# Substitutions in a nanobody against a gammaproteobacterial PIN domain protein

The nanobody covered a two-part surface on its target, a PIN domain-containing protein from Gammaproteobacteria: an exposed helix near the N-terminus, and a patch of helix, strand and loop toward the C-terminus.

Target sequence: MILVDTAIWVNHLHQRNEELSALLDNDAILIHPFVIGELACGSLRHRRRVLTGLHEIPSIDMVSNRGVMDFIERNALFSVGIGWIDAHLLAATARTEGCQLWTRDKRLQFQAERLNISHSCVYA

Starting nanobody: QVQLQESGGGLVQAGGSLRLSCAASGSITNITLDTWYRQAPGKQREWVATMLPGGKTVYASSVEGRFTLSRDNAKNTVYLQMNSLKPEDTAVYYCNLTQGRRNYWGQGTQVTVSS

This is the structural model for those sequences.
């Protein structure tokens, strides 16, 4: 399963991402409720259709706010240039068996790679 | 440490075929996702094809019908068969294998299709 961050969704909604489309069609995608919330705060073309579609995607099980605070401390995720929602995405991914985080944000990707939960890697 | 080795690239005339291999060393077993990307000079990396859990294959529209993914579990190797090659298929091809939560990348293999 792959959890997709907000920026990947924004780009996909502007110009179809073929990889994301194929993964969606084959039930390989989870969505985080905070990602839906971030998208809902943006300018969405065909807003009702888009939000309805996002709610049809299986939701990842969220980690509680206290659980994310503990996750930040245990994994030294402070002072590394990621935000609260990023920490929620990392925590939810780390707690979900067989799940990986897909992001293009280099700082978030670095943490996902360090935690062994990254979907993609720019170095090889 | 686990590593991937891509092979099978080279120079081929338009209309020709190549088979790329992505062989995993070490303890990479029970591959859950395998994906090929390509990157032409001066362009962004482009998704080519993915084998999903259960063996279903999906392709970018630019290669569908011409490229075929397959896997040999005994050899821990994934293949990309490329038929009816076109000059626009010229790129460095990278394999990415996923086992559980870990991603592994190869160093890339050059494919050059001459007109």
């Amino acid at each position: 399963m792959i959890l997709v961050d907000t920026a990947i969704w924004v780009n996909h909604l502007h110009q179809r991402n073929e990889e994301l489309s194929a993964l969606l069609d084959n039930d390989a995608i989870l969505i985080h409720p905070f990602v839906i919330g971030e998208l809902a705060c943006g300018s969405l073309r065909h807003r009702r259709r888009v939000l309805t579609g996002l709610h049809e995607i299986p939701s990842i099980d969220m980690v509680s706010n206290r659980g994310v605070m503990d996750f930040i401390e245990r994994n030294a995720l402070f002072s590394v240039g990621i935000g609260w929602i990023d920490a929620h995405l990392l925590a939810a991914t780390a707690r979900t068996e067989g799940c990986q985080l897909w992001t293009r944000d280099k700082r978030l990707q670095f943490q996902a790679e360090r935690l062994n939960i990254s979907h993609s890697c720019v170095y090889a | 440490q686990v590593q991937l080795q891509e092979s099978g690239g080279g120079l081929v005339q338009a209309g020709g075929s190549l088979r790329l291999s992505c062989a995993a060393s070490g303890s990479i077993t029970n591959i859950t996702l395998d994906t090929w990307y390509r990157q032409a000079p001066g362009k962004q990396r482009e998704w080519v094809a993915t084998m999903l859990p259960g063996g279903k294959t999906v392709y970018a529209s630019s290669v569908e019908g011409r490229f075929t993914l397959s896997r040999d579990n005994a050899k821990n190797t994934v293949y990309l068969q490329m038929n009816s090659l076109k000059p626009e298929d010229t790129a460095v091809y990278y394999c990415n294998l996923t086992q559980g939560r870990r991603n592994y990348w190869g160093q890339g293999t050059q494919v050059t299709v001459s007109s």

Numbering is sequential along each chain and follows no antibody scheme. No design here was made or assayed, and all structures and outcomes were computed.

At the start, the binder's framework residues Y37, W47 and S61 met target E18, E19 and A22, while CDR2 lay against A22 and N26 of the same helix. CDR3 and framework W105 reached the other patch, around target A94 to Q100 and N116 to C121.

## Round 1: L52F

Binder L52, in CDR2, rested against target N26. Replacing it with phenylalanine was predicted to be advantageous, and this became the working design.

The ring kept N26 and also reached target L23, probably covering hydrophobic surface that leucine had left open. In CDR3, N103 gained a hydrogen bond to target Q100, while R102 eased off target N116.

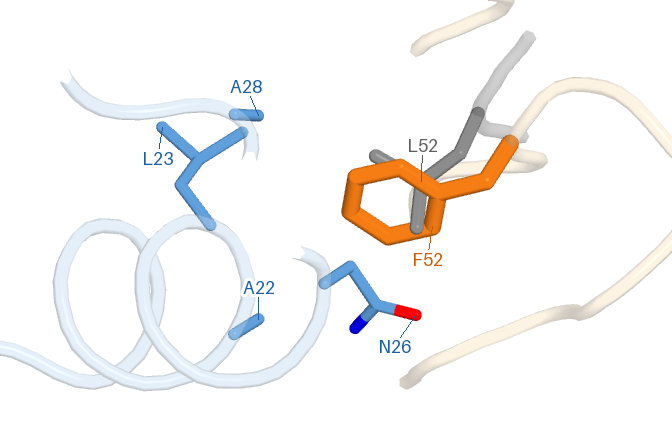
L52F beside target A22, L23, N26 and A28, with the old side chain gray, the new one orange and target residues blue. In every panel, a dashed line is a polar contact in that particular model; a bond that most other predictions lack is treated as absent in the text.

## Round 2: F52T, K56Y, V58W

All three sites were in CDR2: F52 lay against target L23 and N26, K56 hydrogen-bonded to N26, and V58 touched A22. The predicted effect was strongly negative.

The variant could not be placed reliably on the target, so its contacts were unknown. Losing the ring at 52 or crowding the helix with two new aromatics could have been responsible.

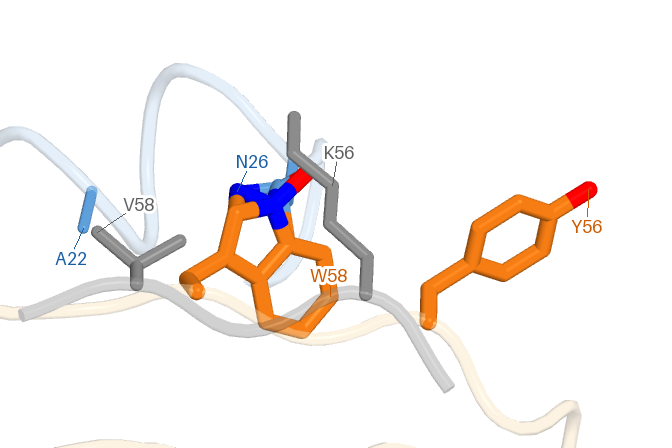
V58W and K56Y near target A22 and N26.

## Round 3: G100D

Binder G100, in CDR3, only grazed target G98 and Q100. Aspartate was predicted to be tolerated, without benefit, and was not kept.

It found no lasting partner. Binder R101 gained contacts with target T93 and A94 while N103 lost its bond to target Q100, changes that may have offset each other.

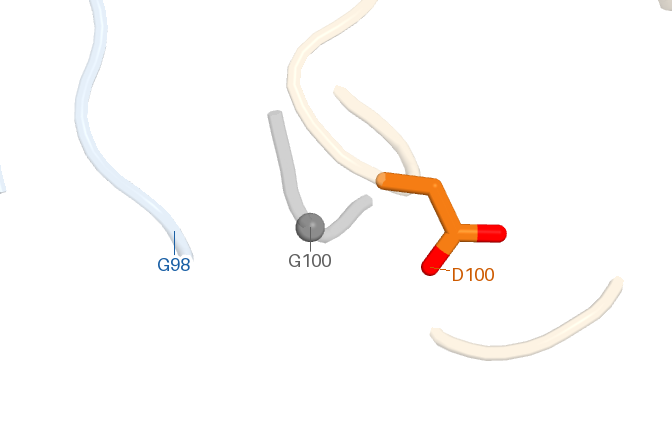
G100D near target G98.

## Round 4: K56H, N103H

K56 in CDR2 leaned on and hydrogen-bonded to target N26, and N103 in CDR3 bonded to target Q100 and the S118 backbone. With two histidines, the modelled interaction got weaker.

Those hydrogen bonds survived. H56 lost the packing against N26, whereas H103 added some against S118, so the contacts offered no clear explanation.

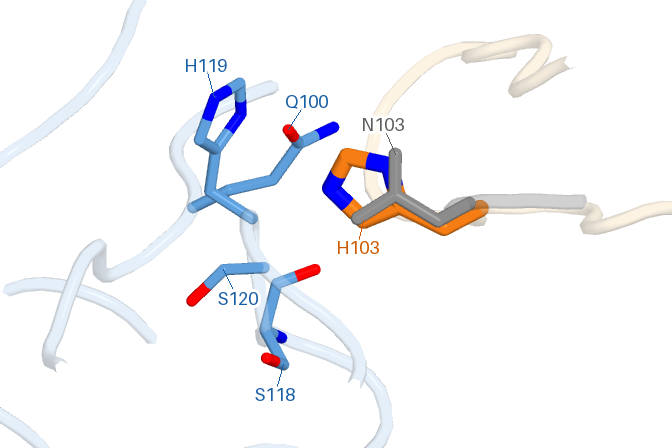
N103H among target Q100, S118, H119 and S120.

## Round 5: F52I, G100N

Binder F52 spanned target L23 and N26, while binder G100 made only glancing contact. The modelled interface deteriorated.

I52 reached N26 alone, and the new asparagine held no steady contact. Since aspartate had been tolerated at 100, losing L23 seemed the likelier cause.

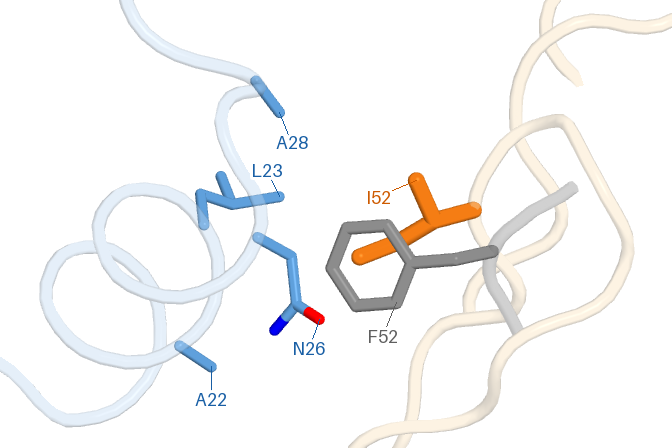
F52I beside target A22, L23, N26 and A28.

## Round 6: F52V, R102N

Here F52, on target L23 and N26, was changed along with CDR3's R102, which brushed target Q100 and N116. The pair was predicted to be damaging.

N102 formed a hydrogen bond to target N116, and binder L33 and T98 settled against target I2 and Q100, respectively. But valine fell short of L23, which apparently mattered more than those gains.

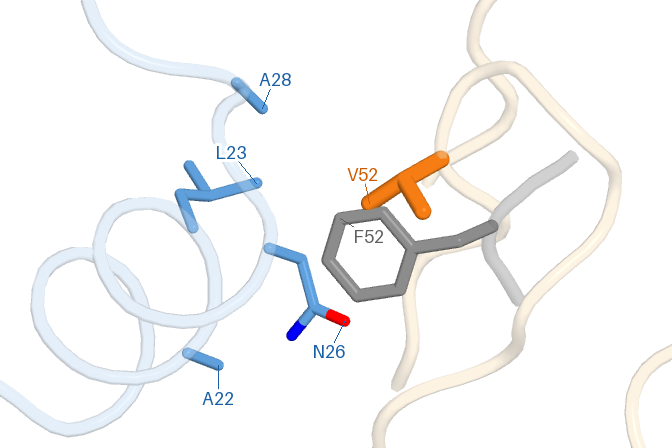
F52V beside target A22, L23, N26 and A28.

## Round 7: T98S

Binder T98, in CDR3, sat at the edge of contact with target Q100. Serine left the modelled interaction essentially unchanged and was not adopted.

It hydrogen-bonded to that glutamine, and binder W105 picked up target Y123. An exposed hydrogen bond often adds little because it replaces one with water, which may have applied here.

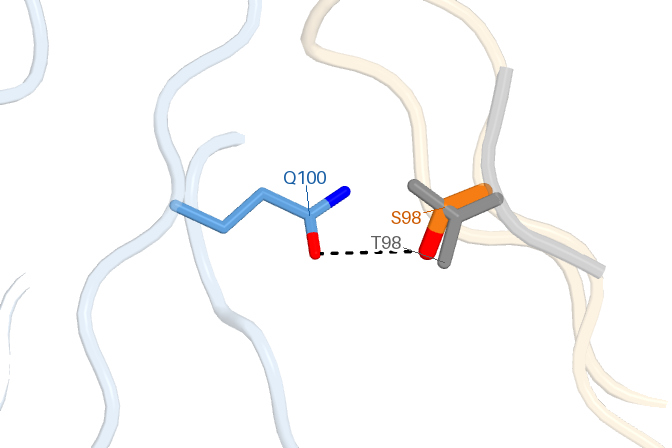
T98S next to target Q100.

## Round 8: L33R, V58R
▬▬▬▬▬▬
— What is expected —
Please restate only the opening stretch of the records above: every line from the first through the one containing "This is the", exactly as written.

— Answer below —
# Substitutions in a nanobody against a gammaproteobacterial PIN domain protein

The nanobody covered a two-part surface on its target, a PIN domain-containing protein from Gammaproteobacteria: an exposed helix near the N-terminus, and a patch of helix, strand and loop toward the C-terminus.

Target sequence: MILVDTAIWVNHLHQRNEELSALLDNDAILIHPFVIGELACGSLRHRRRVLTGLHEIPSIDMVSNRGVMDFIERNALFSVGIGWIDAHLLAATARTEGCQLWTRDKRLQFQAERLNISHSCVYA

Starting nanobody: QVQLQESGGGLVQAGGSLRLSCAASGSITNITLDTWYRQAPGKQREWVATMLPGGKTVYASSVEGRFTLSRDNAKNTVYLQMNSLKPEDTAVYYCNLTQGRRNYWGQGTQVTVSS

This is the structural model for those sequences.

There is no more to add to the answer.